=== Begin Enclosure ===

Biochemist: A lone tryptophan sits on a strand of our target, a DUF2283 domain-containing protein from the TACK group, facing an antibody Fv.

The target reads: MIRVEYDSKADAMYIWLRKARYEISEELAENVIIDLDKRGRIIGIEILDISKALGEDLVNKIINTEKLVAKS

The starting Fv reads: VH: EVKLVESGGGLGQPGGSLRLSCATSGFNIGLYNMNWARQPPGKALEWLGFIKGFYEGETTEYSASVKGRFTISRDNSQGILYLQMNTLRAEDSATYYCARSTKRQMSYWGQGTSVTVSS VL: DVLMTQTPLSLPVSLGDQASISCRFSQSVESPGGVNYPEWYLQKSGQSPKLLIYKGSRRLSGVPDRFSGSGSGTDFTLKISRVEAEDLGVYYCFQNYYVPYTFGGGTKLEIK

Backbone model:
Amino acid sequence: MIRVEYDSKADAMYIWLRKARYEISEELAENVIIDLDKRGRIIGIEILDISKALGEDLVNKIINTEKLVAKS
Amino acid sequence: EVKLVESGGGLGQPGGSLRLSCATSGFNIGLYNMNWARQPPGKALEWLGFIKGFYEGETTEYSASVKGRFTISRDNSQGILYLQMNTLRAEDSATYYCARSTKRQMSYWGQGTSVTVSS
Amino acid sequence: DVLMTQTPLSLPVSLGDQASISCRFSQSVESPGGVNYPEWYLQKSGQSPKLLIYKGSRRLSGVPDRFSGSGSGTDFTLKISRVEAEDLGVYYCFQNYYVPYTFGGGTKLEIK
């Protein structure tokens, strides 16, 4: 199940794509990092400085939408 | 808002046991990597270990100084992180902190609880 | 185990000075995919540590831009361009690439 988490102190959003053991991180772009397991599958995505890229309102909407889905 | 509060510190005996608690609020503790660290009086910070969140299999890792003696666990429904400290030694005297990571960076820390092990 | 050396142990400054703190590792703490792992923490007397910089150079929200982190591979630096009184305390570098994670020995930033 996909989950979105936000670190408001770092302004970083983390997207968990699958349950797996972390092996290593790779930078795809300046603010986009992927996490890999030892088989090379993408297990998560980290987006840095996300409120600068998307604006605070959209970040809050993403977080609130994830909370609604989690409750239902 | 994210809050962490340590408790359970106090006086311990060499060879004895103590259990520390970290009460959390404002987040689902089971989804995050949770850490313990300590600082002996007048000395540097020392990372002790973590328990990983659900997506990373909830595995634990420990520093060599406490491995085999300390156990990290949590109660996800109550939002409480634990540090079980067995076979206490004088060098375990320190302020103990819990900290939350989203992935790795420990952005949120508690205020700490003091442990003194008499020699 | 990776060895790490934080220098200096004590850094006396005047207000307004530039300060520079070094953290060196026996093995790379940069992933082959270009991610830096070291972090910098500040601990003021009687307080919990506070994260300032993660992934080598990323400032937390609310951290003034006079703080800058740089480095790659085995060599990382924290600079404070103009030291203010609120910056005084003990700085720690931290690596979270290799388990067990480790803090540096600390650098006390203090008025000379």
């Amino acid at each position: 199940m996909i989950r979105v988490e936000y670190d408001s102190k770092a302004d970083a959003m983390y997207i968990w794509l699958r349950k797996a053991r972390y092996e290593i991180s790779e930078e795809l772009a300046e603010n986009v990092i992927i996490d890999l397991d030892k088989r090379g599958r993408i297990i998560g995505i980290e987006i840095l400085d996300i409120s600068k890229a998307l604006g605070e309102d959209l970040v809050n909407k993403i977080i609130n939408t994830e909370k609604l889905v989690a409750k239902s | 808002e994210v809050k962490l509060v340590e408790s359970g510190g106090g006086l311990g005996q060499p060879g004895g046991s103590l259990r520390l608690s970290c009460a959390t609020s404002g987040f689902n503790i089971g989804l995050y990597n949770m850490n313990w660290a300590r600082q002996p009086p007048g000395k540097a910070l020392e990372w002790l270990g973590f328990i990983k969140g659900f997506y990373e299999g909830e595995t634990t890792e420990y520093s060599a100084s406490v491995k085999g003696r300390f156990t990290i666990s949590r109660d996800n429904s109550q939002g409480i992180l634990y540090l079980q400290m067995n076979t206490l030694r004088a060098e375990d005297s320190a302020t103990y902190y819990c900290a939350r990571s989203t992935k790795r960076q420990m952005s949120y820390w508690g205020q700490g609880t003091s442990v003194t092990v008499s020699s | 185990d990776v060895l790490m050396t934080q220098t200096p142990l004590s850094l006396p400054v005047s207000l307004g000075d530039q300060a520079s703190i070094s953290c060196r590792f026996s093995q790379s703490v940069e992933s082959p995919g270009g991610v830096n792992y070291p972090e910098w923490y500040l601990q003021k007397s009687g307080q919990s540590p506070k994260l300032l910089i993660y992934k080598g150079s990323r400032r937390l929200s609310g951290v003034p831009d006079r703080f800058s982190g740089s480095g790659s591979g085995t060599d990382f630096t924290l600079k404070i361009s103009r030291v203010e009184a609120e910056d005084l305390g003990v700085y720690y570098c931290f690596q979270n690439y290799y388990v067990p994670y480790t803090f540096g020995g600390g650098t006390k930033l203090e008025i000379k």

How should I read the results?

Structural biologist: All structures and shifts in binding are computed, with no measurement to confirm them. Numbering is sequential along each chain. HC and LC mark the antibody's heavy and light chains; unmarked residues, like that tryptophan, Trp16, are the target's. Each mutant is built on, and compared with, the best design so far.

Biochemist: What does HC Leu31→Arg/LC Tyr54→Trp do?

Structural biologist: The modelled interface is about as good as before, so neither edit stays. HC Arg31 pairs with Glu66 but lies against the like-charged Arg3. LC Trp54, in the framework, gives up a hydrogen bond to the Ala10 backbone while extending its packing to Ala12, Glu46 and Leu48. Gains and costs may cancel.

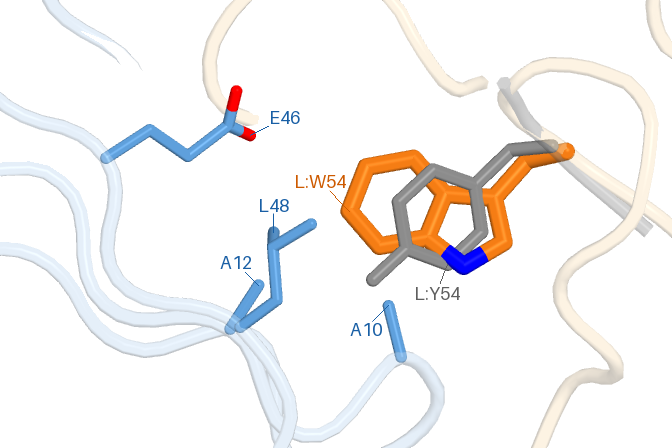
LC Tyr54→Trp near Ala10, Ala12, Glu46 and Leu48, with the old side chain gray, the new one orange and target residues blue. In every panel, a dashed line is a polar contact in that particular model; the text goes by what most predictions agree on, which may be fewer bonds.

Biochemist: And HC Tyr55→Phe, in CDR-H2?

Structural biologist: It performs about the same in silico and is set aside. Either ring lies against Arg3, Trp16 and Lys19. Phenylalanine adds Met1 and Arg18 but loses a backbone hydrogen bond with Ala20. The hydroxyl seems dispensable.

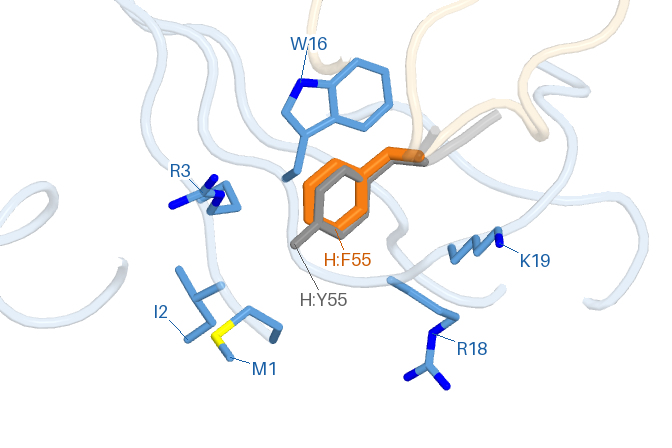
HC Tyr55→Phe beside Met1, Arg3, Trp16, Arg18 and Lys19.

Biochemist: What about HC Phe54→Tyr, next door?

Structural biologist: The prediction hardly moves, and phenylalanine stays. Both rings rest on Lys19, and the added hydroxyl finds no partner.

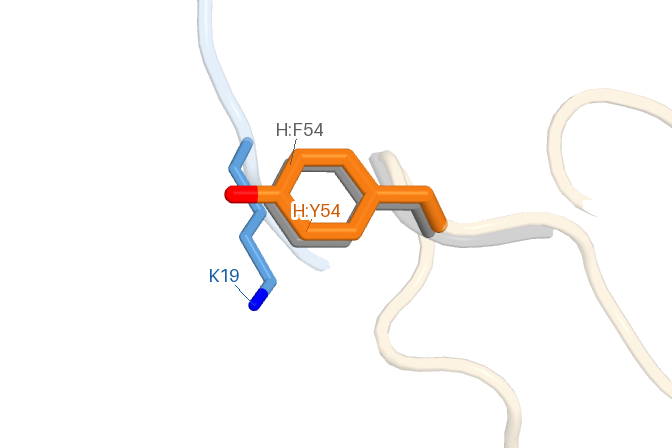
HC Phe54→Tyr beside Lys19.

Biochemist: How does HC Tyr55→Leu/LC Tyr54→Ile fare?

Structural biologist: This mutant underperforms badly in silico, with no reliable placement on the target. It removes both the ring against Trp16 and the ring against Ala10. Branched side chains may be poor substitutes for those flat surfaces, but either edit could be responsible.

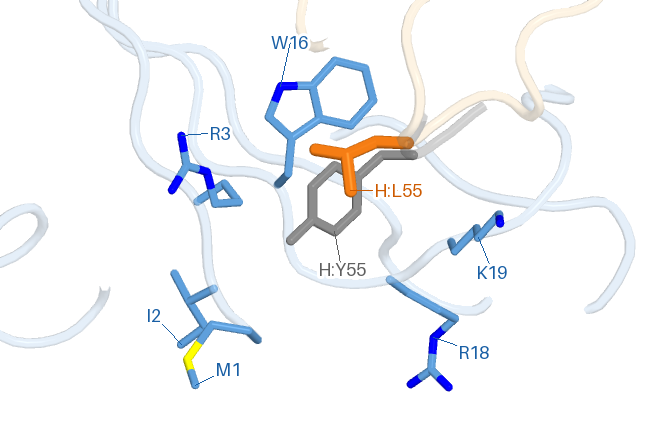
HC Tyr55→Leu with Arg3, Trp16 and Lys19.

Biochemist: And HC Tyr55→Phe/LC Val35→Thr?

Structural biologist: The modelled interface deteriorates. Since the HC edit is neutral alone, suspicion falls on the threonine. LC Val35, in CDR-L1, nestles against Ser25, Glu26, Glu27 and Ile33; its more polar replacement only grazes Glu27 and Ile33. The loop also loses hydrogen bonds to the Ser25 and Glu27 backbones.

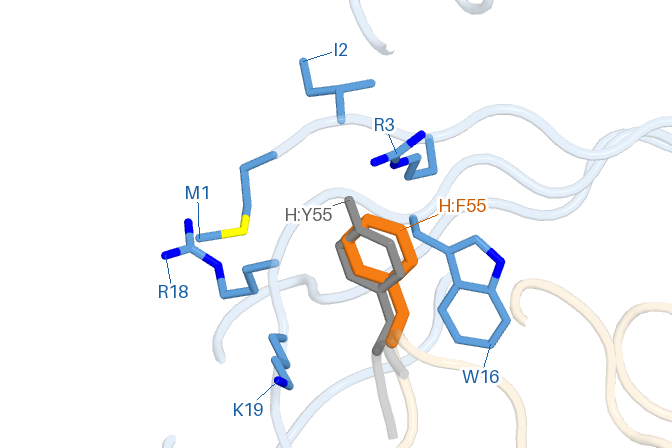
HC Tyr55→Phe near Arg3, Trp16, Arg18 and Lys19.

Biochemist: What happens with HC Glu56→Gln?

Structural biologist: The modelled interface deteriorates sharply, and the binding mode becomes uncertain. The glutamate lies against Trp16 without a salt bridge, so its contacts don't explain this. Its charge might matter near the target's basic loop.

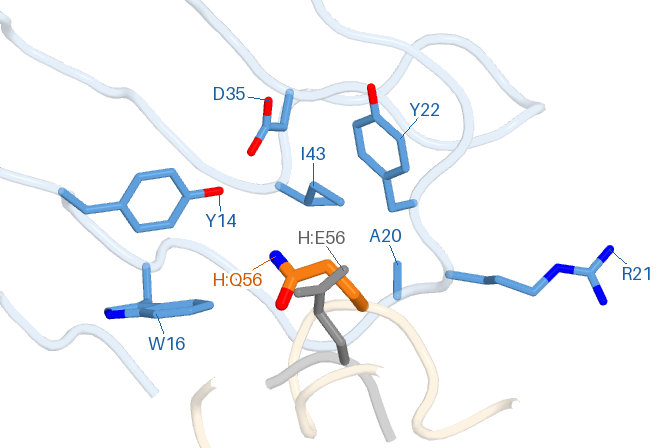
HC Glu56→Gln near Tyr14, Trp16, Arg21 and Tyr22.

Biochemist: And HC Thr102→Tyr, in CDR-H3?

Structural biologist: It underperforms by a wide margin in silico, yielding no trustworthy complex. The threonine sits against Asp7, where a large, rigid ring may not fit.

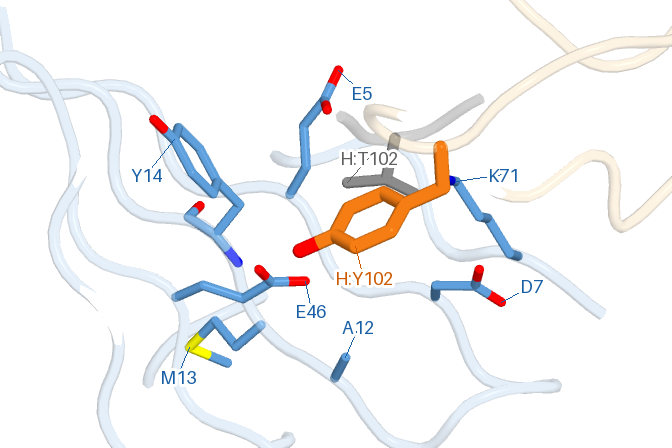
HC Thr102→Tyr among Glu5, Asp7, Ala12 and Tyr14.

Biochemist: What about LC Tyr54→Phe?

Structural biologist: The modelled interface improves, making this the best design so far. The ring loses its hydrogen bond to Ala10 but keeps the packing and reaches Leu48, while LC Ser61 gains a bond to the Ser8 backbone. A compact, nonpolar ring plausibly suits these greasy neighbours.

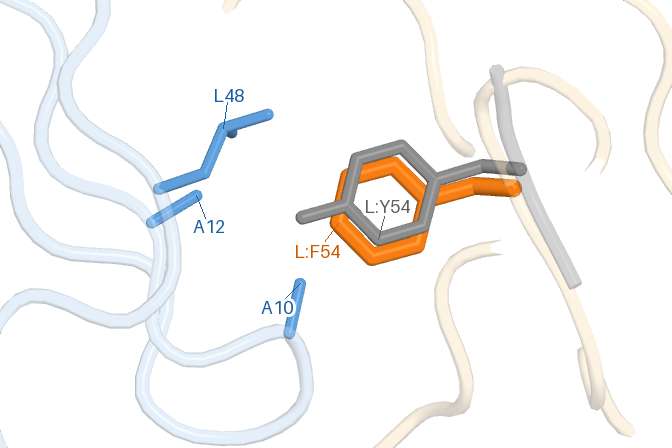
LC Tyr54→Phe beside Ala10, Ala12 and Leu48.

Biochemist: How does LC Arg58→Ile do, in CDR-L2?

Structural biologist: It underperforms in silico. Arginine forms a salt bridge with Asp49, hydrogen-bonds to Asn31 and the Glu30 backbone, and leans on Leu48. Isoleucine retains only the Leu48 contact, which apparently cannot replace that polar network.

=== End Enclosure ===

→ **Task description**
The lines in the records above that include the word "beside" must be copied out.

→ **Answer for this exercise**
HC Tyr55→Phe beside Met1, Arg3, Trp16, Arg18 and Lys19.
HC Phe54→Tyr beside Lys19.
LC Tyr54→Phe beside Ala10, Ala12 and Leu48.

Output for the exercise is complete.